Los primeros días nos pareció penoso
porque ambos habíamos dejado en la parte tomada muchas cosas que queríamos. Mis
libros de literatura francesa, por ejemplo, estaban todos en la biblioteca.
Irene extrañaba unas carpetas, un par de pantuflas que tanto la abrigaban en
invierno. Yo sentía mi pipa de enebro y creo que Irene pensó en una botella de
Hesperidina de muchos años. Con frecuencia (pero esto solamente sucedió los
primeros días) cerrábamos algún cajón de las cómodas y nos mirábamos con
tristeza.
- No
está aquí.
Y era una cosa más de todo lo que
habíamos perdido al otro lado de la casa.

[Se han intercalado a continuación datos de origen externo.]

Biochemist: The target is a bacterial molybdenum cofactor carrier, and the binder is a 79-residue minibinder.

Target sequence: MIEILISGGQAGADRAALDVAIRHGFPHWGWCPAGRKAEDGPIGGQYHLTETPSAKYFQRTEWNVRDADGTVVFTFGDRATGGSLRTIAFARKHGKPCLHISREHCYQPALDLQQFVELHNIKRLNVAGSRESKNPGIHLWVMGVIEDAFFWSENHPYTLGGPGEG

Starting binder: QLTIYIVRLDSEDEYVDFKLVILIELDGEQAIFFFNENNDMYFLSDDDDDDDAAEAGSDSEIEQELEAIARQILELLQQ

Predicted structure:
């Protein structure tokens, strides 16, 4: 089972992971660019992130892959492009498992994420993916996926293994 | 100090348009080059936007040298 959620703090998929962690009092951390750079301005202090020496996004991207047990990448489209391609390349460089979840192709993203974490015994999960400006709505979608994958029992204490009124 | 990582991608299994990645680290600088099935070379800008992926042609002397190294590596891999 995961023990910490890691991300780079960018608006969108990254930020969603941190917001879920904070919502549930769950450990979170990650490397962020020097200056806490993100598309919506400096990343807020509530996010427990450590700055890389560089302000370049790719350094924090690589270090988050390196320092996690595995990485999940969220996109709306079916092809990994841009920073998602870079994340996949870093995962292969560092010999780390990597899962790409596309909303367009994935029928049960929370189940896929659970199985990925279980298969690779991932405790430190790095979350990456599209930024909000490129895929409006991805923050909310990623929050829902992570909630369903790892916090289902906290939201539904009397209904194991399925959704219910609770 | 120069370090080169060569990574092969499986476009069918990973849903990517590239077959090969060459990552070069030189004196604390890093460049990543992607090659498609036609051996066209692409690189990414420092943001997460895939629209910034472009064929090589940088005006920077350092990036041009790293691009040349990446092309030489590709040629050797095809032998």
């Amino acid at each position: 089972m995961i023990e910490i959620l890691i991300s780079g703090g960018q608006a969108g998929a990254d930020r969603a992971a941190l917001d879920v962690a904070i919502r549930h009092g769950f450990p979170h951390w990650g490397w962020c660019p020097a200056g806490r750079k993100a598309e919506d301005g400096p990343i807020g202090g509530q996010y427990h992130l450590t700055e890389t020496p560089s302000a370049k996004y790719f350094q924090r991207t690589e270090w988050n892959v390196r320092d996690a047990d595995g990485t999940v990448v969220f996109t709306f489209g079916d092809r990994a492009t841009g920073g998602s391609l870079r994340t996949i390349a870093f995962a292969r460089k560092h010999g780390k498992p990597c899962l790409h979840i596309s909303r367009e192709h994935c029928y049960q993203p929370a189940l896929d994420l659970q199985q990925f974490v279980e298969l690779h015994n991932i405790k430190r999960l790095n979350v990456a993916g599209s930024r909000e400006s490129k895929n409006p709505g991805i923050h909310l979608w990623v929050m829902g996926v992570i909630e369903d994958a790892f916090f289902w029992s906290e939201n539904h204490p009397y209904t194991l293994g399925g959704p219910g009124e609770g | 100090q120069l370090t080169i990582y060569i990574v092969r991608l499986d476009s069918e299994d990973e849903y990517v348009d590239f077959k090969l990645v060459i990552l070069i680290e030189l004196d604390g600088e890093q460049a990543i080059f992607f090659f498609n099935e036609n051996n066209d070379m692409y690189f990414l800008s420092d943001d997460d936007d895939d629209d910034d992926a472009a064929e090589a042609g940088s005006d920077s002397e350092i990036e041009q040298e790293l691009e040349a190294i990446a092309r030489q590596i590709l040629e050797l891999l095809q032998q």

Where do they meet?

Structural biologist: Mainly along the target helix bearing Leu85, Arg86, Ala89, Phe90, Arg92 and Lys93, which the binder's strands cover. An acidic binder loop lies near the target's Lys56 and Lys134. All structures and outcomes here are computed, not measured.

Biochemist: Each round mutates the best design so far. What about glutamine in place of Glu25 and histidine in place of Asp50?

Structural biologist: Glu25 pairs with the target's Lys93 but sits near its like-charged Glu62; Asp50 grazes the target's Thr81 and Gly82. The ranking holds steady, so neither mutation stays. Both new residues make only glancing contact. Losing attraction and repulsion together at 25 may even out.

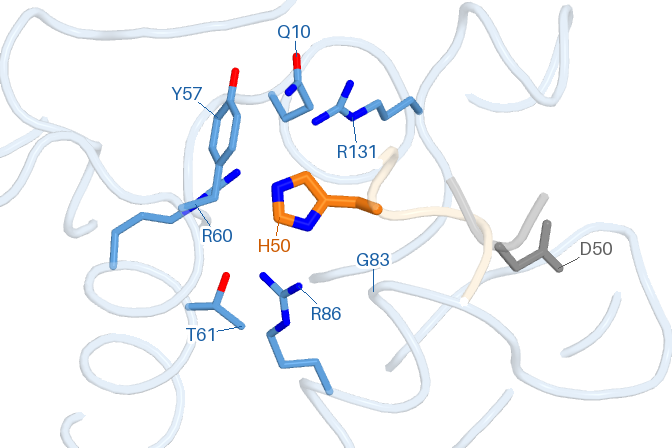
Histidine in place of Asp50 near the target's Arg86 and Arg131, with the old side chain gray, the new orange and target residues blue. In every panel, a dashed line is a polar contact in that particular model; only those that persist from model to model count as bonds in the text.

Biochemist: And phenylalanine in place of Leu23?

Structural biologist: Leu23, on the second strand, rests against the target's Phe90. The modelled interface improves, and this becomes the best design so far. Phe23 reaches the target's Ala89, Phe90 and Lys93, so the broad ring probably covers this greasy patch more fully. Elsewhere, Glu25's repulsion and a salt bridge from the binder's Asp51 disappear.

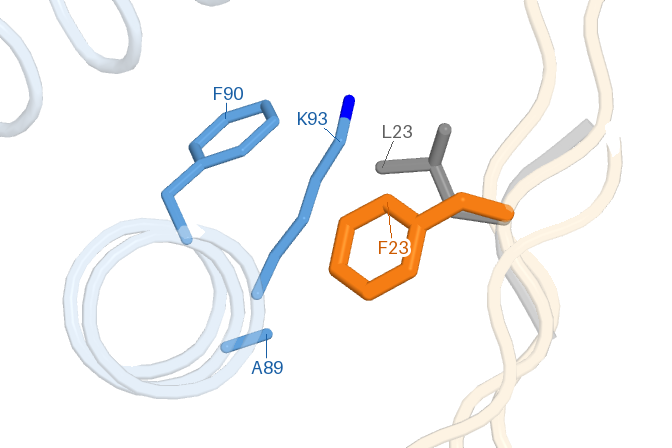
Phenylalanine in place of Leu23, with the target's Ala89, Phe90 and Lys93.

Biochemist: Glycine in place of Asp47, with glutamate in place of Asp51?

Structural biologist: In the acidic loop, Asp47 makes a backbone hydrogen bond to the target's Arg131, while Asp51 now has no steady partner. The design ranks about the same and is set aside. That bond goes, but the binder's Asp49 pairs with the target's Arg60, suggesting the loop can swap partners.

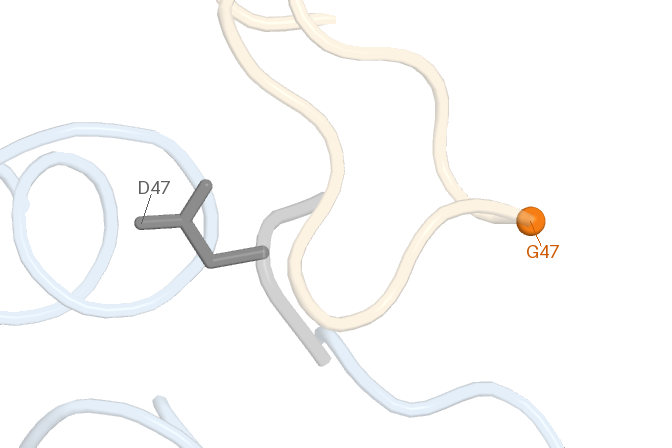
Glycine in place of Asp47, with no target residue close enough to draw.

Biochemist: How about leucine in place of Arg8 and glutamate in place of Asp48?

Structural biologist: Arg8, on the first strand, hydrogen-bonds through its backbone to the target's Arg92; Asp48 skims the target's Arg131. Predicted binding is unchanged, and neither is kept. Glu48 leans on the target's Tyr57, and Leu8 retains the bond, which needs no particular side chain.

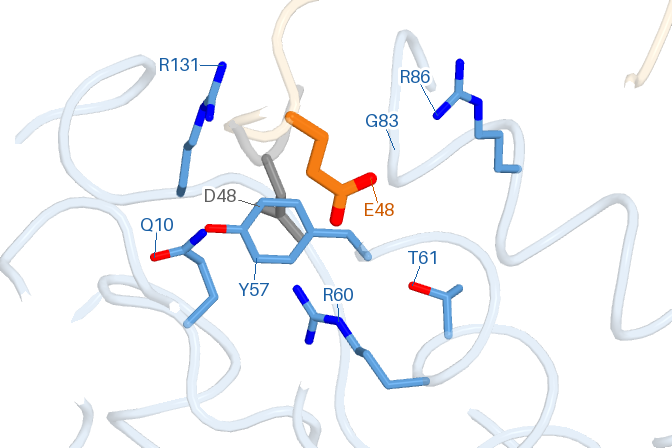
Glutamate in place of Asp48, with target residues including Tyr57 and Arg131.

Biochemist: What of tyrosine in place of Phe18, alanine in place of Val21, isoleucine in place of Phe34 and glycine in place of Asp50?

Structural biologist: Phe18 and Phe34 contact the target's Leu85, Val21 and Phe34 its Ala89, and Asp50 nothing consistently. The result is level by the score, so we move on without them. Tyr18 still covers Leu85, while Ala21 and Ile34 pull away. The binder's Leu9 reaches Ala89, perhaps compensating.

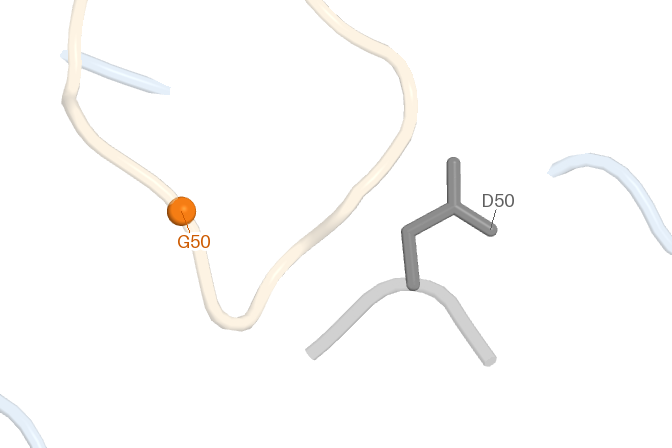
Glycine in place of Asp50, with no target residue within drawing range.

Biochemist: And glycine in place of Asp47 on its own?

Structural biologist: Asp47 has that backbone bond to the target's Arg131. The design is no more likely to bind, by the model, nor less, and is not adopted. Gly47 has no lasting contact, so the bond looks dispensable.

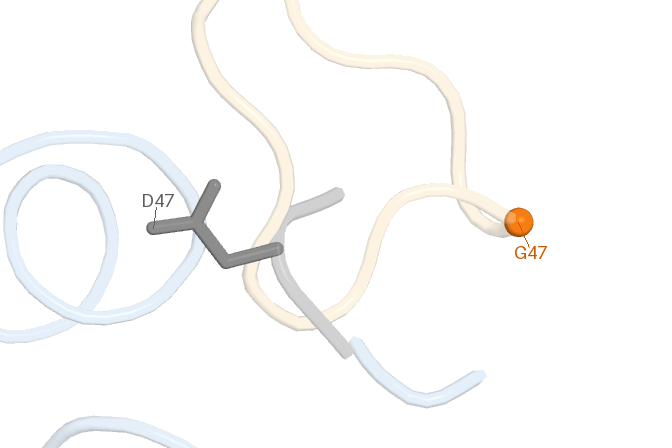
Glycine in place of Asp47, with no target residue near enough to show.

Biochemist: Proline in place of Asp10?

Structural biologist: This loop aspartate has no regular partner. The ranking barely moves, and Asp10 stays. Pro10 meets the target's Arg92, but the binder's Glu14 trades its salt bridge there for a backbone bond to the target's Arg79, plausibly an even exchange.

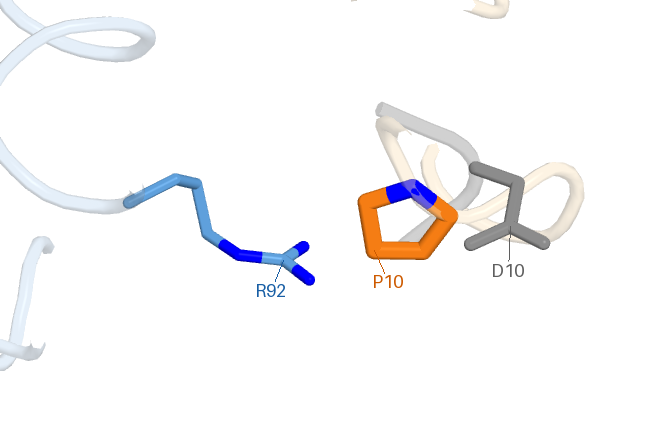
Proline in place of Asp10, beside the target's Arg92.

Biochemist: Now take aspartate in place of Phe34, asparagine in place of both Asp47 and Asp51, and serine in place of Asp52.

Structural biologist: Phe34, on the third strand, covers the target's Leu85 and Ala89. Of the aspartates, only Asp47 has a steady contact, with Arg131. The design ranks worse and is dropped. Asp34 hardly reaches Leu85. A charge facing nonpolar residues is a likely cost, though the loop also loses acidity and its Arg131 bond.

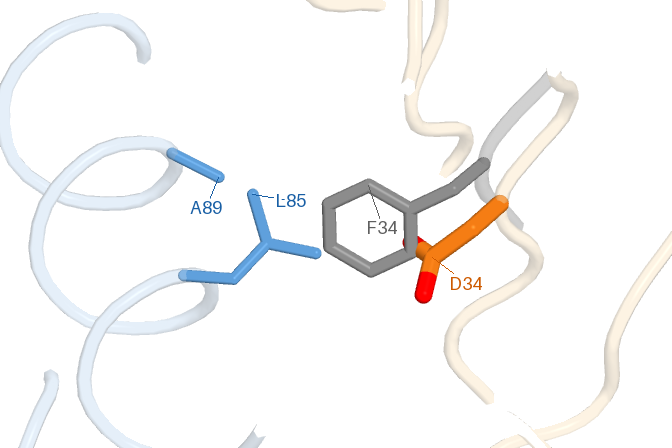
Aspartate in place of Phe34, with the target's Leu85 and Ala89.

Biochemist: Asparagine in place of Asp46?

Pero también tuvimos ventajas. La
limpieza se simplificó tanto que aun levantándose tardísimo, a las nueve y
media por ejemplo, no daban las once y ya estábamos de brazos cruzados. Irene
se acostumbró a ir conmigo a la cocina y ayudarme a preparar el almuerzo. Lo
pensamos bien, y se decidió esto: mientras yo preparaba el almuerzo, Irene
cocinaría platos para comer fríos de noche. Nos alegramos porque siempre
resulta molesto tener que abandonar los dormitorios al atardecer y ponerse a
cocinar. Ahora nos bastaba con la mesa en el dormitorio de Irene y las fuentes
de comida fiambre.
Irene estaba contenta porque le
quedaba más tiempo para tejer. Yo andaba un poco perdido a causa de los libros,
pero por no afligir a mi hermana me puse a revisar la colección de estampillas
de papá, y eso me sirvió para matar el tiempo. Nos divertíamos mucho, cada uno
en sus cosas, casi siempre reunidos en el dormitorio de Irene que era más cómodo.
A veces Irene decía:
- Fijate
este punto que se me ha ocurrido. ¿No da un dibujo de trébol?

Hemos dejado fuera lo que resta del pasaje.